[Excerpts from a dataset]
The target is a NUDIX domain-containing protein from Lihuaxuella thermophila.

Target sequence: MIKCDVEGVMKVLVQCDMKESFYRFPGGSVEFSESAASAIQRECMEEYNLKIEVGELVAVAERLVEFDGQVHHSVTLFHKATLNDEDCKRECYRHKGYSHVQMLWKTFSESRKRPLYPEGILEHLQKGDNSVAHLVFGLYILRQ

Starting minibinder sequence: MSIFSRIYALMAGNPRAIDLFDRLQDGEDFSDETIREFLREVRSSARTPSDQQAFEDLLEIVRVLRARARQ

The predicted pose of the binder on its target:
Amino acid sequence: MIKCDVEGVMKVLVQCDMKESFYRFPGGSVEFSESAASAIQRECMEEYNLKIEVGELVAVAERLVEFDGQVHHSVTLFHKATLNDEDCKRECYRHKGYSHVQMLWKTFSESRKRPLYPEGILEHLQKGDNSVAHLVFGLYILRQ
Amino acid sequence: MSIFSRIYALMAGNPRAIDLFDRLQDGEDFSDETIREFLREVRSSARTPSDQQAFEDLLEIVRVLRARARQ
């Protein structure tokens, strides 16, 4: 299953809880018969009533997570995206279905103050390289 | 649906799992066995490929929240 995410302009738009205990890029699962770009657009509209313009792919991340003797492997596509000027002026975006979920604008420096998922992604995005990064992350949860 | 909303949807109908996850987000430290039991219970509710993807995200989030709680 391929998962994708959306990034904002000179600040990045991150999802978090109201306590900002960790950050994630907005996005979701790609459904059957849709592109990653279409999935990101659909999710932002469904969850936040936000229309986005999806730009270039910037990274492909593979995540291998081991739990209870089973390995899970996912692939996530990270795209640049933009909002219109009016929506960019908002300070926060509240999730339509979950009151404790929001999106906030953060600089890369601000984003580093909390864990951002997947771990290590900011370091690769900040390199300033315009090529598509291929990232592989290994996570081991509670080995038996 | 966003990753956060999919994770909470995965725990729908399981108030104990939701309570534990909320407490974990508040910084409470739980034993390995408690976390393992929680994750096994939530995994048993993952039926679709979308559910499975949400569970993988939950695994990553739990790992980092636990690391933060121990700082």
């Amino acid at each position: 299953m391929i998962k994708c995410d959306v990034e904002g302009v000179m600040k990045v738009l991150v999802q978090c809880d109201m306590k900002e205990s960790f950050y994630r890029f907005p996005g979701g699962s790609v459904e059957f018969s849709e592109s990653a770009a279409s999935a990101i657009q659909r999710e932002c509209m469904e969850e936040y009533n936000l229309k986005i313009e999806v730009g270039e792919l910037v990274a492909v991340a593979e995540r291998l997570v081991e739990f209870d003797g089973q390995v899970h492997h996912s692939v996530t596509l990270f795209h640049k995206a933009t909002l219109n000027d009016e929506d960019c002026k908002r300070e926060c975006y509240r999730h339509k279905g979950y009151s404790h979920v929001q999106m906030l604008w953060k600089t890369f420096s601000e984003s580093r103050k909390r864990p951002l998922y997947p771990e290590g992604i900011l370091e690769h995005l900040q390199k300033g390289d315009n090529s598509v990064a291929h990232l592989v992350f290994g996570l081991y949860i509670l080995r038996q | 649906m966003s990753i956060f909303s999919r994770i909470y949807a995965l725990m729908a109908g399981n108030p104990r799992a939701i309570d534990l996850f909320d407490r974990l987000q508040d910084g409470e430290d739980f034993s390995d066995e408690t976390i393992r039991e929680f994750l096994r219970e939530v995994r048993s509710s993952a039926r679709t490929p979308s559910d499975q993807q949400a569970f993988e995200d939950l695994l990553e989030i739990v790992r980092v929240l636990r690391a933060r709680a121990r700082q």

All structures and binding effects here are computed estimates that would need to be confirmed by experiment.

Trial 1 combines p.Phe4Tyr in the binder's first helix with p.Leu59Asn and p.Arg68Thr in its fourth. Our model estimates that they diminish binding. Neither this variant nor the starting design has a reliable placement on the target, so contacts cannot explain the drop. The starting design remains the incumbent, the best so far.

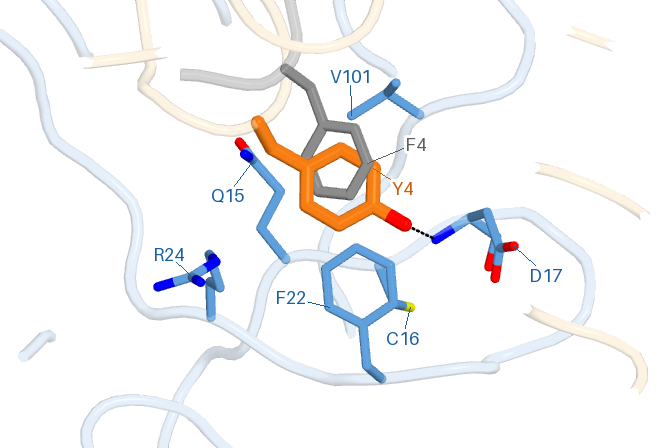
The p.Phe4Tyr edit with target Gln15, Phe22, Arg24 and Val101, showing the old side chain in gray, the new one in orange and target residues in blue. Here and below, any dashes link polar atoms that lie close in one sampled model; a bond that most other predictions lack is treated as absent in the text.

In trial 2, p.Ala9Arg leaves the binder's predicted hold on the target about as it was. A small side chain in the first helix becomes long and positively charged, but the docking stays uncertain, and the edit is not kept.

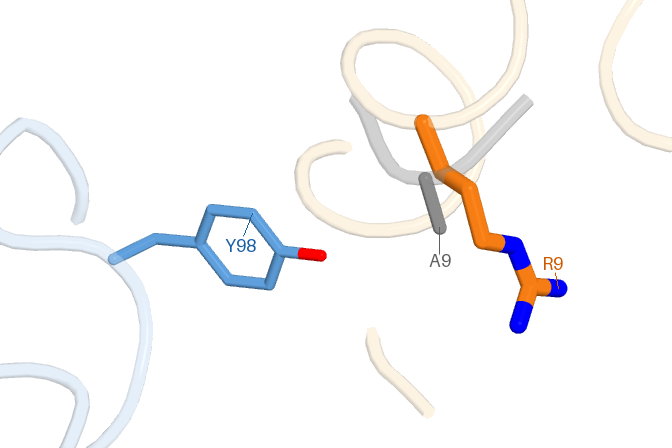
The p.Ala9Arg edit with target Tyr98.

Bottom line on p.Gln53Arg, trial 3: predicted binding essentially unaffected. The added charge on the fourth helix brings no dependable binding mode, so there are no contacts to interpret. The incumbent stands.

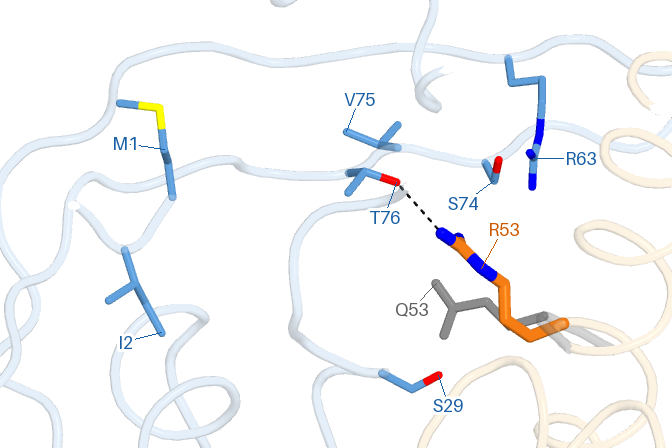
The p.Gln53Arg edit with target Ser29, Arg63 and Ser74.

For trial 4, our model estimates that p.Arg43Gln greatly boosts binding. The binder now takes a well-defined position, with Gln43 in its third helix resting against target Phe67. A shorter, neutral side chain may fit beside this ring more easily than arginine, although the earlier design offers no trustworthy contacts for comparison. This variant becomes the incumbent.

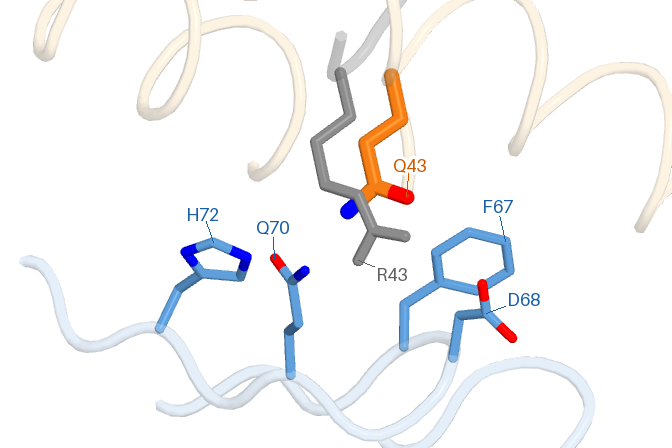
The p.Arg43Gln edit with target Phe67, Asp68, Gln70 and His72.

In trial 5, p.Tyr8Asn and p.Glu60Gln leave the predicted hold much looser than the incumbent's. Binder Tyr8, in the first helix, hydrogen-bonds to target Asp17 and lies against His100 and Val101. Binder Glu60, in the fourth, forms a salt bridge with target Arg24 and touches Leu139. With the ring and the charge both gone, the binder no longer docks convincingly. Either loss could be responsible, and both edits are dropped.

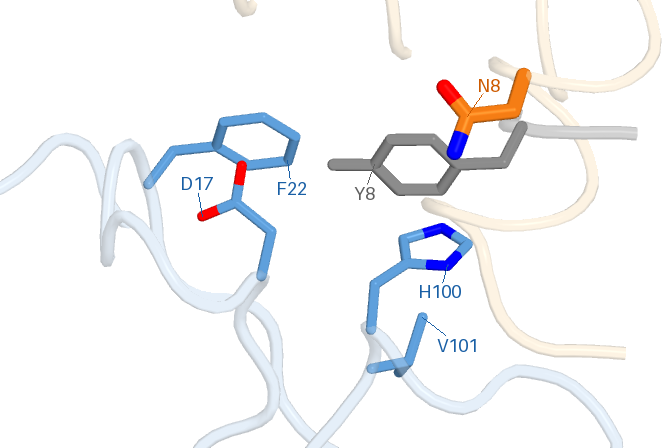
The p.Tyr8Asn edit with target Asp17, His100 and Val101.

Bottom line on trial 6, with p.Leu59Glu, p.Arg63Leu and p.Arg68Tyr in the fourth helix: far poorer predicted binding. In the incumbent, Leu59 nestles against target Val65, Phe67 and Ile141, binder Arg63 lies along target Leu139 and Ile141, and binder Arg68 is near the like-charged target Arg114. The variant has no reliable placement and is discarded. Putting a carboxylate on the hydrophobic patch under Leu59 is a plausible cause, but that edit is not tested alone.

Task goal: Across the records, count the lines holding the string "MSIFSRIYALMAGNPRAIDLFDRLQDGEDFSDETIREFLREVRSSARTPSDQQAFEDLLEIVRVLRARARQ". Give the number and stop.

Solved exercise: 2